**WHAT THIS TASK INVOLVES**
Each line from the start of the listing below through the line containing "structure tokens, strides" should be reproduced exactly, with no others.

********

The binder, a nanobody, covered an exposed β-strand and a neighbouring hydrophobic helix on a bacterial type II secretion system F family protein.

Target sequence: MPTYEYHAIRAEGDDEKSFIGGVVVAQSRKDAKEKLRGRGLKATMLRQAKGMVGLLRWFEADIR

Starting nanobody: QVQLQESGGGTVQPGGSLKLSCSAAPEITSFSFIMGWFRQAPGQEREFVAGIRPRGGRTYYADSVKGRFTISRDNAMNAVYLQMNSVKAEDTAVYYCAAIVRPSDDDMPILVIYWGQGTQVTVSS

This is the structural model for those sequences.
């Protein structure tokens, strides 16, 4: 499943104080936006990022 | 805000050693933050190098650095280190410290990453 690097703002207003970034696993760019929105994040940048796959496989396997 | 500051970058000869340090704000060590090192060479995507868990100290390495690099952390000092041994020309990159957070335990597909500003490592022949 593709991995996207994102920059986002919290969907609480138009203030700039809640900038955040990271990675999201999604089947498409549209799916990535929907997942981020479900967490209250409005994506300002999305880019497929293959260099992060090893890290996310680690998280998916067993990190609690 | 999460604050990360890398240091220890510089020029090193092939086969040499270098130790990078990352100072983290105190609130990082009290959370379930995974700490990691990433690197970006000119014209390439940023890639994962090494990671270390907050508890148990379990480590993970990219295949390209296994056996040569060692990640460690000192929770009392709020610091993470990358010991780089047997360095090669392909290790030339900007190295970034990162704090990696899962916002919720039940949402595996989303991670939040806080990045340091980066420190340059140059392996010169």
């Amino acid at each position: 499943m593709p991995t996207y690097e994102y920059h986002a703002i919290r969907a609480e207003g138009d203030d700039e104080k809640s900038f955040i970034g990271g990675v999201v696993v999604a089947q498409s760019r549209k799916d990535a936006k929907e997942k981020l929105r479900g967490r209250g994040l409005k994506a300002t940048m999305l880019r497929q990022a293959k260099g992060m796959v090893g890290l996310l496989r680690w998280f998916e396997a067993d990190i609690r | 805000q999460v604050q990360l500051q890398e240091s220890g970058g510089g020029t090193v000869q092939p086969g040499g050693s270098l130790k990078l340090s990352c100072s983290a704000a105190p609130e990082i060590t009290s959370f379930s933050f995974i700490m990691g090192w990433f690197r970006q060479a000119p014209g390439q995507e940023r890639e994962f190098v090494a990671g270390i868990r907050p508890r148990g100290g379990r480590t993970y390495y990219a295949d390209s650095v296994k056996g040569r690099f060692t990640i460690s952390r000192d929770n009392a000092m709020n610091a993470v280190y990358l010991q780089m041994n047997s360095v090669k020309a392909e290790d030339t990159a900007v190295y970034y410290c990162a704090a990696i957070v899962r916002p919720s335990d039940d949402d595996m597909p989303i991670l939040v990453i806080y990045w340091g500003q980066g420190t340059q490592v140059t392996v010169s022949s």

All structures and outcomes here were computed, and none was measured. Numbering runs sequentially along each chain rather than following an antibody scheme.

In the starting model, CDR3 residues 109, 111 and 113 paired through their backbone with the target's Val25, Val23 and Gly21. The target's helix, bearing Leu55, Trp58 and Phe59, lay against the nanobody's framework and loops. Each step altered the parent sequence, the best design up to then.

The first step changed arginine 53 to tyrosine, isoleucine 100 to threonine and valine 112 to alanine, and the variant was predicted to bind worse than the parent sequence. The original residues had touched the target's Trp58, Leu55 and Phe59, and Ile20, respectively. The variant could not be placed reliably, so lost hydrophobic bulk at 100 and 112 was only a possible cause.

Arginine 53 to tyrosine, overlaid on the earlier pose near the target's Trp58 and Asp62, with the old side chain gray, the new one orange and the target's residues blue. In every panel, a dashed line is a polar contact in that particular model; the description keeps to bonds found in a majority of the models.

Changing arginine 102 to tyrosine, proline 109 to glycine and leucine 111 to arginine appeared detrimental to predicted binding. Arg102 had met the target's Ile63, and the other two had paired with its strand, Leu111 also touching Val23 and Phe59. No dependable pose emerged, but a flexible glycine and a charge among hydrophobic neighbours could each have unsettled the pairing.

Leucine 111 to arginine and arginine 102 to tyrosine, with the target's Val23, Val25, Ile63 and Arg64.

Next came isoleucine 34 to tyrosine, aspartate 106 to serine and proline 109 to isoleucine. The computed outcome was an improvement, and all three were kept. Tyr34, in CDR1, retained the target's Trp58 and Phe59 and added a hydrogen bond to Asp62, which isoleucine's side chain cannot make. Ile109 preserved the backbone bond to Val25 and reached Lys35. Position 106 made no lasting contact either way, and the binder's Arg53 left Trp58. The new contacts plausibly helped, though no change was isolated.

********

**WRITTEN RESPONSE**
The binder, a nanobody, covered an exposed β-strand and a neighbouring hydrophobic helix on a bacterial type II secretion system F family protein.

Target sequence: MPTYEYHAIRAEGDDEKSFIGGVVVAQSRKDAKEKLRGRGLKATMLRQAKGMVGLLRWFEADIR

Starting nanobody: QVQLQESGGGTVQPGGSLKLSCSAAPEITSFSFIMGWFRQAPGQEREFVAGIRPRGGRTYYADSVKGRFTISRDNAMNAVYLQMNSVKAEDTAVYYCAAIVRPSDDDMPILVIYWGQGTQVTVSS

This is the structural model for those sequences.
């Protein structure tokens, strides 16, 4: 499943104080936006990022 | 805000050693933050190098650095280190410290990453 690097703002207003970034696993760019929105994040940048796959496989396997 | 500051970058000869340090704000060590090192060479995507868990100290390495690099952390000092041994020309990159957070335990597909500003490592022949 593709991995996207994102920059986002919290969907609480138009203030700039809640900038955040990271990675999201999604089947498409549209799916990535929907997942981020479900967490209250409005994506300002999305880019497929293959260099992060090893890290996310680690998280998916067993990190609690 | 999460604050990360890398240091220890510089020029090193092939086969040499270098130790990078990352100072983290105190609130990082009290959370379930995974700490990691990433690197970006000119014209390439940023890639994962090494990671270390907050508890148990379990480590993970990219295949390209296994056996040569060692990640460690000192929770009392709020610091993470990358010991780089047997360095090669392909290790030339900007190295970034990162704090990696899962916002919720039940949402595996989303991670939040806080990045340091980066420190340059140059392996010169």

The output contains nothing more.